Dernière mise à jour : 18/01/2022 • Proposé par: zetud (élève)

Texte étudié

Les femmes avaient paru, près d'un millier de femmes, aux cheveux épars, dépeignés par la course, aux guenilles montrant la peau nue, des nudités de femelles lasses d'enfanter des meurt-de-faim. Quelques-unes tenaient leur petit entre les bras, le soulevaient, l'agitaient, ainsi qu'un drapeau de deuil et de vengeance. D'autres, plus jeunes, avec des gorges gonflées de guerrières, brandissaient des bâtons ; tandis que les vieilles, affreuses, hurlaient si fort, que les cordes de leurs cous décharnés semblaient se rompre. Et les hommes déboulèrent ensuite, deux mille furieux, des galibots, des haveurs, des raccommodeurs, une masse compacte qui roulait d'un seul bloc,, serrée, confondue, au point qu'on ne distinguait ni les culottes déteintes, ni les tricots de laine en loque, effacés dans la même uniformité terreuse. Les yeux brûlaient, on voyait seulement les trous des bouches noires, chantant la Marseillaise, dont les strophes se perdaient en un mugissement confus, accompagné par le claquement des sabots sur la terre dure. Au-dessus des têtes, parmi le hérissement des barres de fer, une hache passa, portée toute droite ; et cette hache unique, qui était comme l'étendard de la bande, avait, dans le ciel clair, le profil aigu d'un couperet de guillotine.

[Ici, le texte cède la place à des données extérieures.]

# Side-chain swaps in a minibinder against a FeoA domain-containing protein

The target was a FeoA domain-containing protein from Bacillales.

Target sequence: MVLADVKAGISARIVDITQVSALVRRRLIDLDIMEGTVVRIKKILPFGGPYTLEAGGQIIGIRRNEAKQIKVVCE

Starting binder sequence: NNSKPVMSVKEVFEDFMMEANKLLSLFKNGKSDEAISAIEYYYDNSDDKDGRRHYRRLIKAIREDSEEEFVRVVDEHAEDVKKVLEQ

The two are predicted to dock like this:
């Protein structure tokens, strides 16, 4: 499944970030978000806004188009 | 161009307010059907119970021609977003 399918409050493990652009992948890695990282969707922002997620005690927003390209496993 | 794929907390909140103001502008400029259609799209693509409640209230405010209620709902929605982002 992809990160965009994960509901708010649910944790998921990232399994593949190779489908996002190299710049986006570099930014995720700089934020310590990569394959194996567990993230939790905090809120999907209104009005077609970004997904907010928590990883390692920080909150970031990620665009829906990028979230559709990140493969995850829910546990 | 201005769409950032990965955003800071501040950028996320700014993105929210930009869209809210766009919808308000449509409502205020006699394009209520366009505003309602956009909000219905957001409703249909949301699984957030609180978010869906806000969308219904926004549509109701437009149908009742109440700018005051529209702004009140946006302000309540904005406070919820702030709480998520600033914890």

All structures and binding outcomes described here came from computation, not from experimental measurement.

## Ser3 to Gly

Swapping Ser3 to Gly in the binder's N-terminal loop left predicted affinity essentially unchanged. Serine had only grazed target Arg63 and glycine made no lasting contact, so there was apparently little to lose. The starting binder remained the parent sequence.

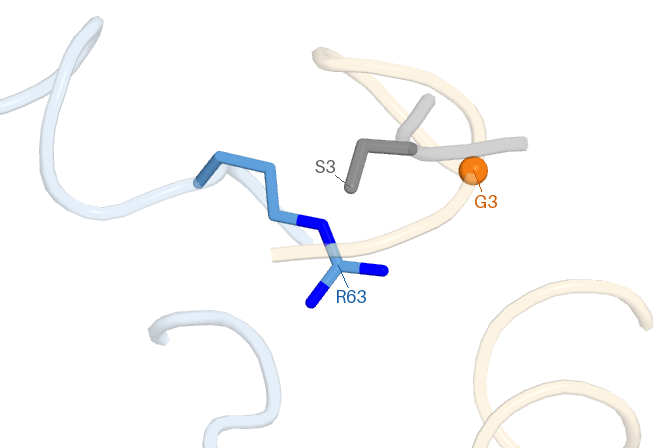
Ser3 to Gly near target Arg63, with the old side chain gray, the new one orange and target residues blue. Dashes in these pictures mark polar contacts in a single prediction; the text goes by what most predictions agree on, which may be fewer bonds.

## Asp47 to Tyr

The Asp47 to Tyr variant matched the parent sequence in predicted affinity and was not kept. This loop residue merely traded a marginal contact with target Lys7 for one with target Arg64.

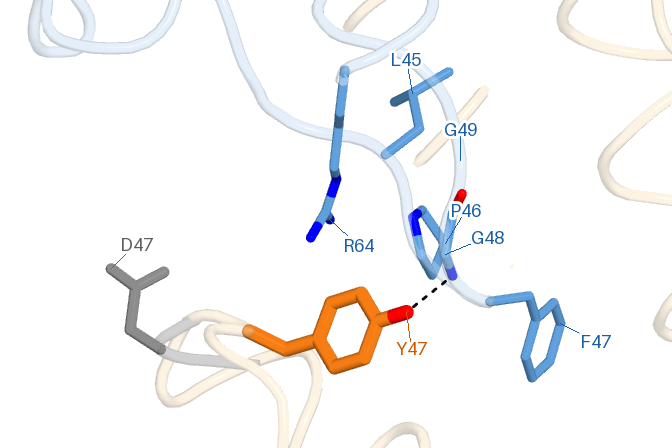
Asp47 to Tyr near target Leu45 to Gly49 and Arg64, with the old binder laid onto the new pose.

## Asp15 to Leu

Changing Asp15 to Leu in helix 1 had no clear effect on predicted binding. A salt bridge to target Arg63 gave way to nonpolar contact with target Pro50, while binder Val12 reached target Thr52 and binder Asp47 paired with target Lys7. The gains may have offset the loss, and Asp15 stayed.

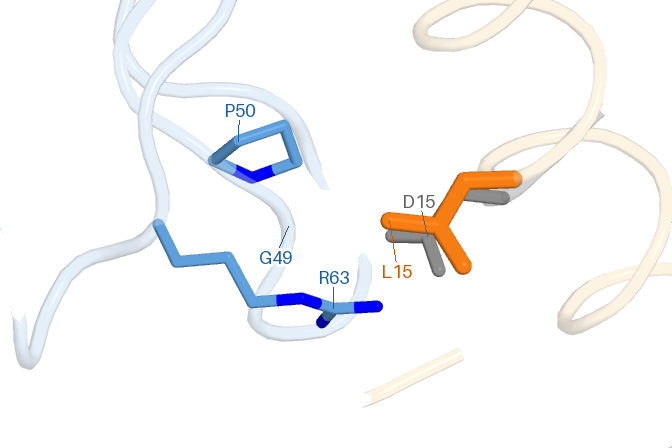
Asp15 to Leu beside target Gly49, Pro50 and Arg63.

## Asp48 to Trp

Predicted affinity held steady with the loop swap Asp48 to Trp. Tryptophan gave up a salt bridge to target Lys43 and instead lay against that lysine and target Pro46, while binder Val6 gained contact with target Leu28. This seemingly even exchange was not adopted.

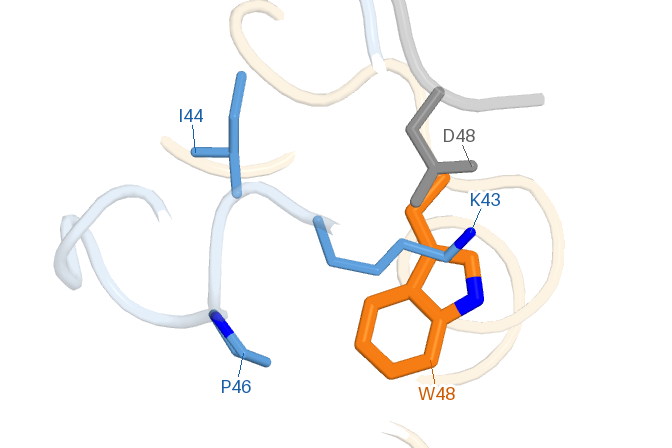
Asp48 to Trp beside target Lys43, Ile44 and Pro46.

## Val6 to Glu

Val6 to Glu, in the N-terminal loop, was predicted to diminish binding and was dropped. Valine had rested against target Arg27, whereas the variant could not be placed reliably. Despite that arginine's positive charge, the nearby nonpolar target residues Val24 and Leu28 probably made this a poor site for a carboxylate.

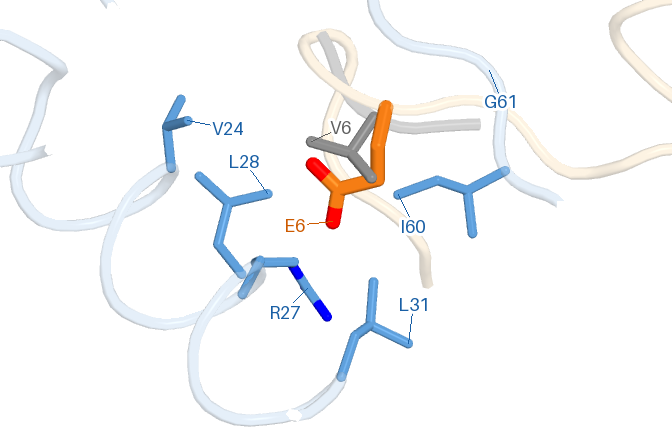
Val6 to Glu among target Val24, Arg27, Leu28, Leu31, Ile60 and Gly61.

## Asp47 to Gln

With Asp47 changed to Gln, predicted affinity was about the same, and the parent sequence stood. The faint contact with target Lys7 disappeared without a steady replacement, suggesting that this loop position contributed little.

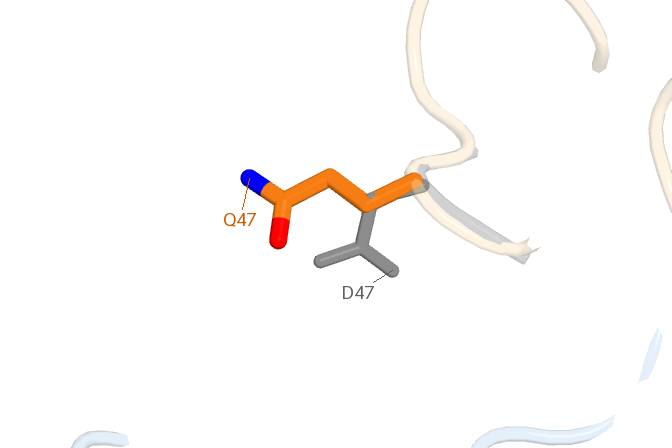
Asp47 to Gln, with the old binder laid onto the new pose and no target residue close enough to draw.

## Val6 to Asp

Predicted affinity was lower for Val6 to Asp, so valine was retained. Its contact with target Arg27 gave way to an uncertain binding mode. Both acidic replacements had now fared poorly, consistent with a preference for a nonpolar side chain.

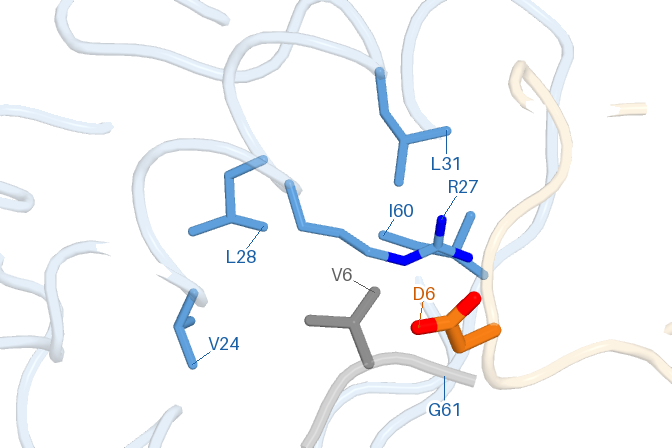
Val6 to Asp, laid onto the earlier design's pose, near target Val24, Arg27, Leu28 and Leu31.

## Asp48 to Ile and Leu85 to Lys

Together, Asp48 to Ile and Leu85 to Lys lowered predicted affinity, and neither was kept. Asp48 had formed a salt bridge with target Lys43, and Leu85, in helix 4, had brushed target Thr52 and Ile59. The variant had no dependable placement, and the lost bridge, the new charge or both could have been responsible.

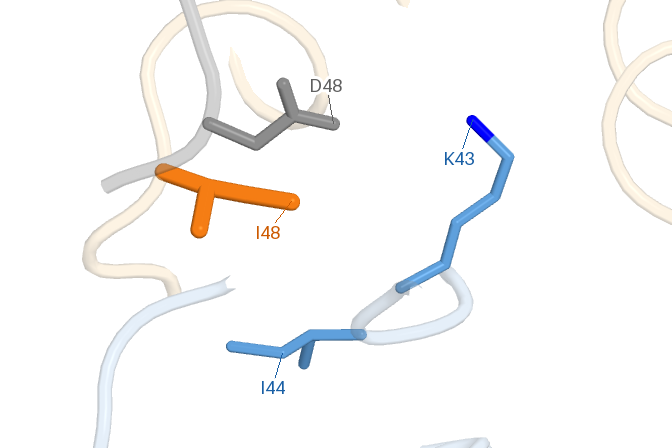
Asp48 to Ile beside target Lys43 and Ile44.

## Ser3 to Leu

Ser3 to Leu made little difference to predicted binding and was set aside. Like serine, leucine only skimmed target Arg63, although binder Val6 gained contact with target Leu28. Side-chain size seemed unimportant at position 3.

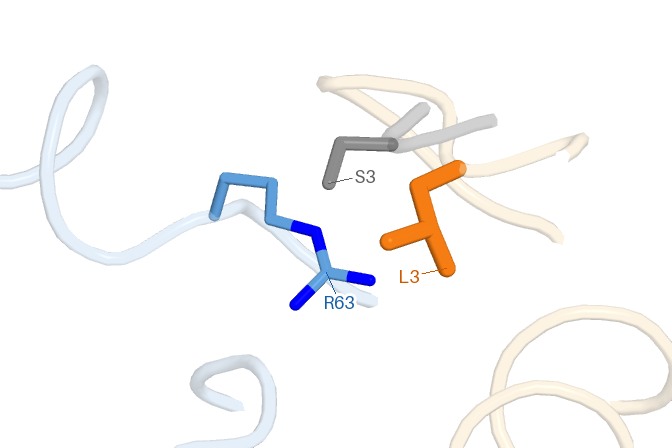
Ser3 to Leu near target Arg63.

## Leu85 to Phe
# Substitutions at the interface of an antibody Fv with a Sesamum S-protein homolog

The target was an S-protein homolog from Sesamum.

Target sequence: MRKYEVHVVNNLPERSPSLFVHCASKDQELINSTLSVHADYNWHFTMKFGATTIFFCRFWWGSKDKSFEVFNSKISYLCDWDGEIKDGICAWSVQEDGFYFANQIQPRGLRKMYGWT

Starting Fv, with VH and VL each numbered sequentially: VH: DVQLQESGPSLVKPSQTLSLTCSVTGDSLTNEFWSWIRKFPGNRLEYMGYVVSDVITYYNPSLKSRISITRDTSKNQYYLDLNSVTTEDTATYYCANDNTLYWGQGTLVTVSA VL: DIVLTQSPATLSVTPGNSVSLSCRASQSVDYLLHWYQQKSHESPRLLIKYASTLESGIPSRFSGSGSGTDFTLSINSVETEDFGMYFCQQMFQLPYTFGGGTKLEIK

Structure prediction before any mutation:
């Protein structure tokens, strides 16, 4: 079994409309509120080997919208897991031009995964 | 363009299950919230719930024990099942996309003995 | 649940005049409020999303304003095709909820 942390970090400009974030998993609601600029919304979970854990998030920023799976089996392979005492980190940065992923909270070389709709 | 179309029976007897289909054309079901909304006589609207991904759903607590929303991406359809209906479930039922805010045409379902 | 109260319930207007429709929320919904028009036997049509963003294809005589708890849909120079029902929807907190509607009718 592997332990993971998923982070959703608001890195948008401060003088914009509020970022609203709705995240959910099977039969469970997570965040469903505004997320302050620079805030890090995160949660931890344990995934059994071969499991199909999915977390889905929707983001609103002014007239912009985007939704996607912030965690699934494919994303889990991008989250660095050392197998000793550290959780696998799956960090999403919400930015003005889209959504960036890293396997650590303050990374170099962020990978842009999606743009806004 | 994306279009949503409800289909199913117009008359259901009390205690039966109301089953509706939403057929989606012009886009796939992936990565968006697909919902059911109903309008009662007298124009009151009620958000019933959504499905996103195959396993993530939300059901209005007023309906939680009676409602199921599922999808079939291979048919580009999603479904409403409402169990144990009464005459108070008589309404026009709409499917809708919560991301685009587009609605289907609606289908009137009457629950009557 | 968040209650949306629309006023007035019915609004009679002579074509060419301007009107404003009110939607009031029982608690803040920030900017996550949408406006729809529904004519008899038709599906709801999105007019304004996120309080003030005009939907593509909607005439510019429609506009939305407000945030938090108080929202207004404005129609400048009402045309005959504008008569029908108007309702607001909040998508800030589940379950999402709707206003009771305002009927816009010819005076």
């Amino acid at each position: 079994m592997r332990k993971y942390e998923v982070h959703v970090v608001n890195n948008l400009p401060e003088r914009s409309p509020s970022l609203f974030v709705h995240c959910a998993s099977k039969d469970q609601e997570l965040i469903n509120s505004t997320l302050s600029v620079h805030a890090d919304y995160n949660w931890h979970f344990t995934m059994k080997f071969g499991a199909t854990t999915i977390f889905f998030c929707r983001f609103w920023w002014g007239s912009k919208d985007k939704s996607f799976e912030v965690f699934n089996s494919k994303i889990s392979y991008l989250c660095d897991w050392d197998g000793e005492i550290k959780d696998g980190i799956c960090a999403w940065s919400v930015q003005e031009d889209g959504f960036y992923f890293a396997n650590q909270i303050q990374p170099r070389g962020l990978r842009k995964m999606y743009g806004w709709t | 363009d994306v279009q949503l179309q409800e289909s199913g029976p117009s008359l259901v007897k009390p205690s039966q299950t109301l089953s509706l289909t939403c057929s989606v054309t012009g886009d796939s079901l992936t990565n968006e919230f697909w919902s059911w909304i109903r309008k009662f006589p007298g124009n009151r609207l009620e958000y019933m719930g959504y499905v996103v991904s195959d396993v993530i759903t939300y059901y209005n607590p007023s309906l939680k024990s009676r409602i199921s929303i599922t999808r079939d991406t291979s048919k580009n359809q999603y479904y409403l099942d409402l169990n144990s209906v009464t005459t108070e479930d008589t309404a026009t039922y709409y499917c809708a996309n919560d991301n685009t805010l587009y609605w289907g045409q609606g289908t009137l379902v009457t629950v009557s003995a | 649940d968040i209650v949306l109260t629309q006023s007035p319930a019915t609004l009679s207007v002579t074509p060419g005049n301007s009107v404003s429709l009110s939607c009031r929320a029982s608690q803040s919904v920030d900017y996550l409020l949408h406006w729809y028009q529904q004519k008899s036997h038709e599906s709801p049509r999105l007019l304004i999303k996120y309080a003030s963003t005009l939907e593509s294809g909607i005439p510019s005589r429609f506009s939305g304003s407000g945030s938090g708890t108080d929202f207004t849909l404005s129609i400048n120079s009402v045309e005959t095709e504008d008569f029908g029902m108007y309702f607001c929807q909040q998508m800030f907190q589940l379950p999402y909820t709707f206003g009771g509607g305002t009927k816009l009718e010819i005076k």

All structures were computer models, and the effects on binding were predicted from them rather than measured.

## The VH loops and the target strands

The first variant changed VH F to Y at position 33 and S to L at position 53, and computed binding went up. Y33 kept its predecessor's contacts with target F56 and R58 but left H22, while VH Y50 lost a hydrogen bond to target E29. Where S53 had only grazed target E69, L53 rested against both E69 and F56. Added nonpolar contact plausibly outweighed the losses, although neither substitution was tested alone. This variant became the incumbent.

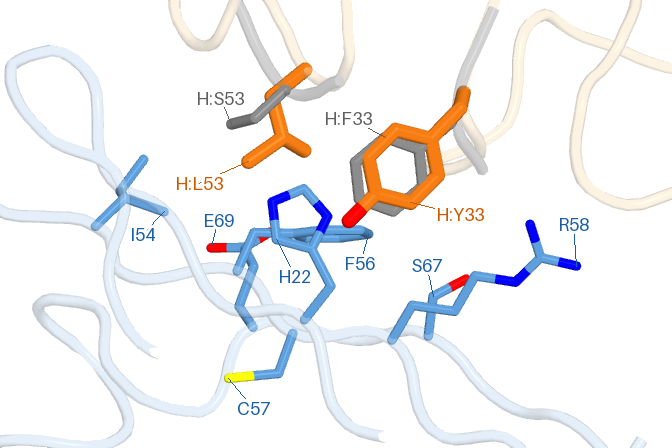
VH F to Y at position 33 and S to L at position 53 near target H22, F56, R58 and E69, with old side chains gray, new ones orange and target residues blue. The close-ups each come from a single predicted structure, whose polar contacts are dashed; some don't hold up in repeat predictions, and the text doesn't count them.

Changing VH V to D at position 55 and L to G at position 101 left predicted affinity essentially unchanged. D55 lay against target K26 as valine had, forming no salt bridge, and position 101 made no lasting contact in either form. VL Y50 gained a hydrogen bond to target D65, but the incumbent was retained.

"Quels visages atroces !" balbutia Madame Hennebeau.

Négrel dit entre ses dents : "Le diable m'emporte si j'en reconnais un seul ! D'où sortent-ils donc, ces bandits-là ?"

Et, en effet, la colère, la faim, ces deux mois de souffrance et cette débandade enragée au travers des fosses, avaient allongé en mâchoires de bêtes fauves les faces placides des houilleurs de Montsou. A ce moment, le soleil se couchait, les derniers rayons d'une pourpre sombre ensanglantaient la plaine. Alors, la route sembla charrier du sang, les femmes, les hommes continuaient à galoper, saignants comme des bouchers en pleine tuerie.

" Oh ! superbe !" dirent à demi-voix Lucie et Jeanne, remuées dans leur goût d'artistes par cette belle horreur.

Elles s'effrayaient pourtant, elles reculèrent près de Madame Hennebeau, qui s'était appuyée sur une auge. L'idée qu'il suffisait d'un regard entre les planches de cette porte disjointe, pour qu'on les massacrât, la glaçait. Négrel se sentait blêmir, lui aussi, très brave d'ordinaire, saisi là d'une épouvante supérieure à sa volonté, une de ces épouvante qui souffle de l'inconnu. Dans le foin, Cécile ne bougeait plus. Et les autres, malgré leur désir de détourner les yeux, ne le pouvaient pas, regardaient quand même.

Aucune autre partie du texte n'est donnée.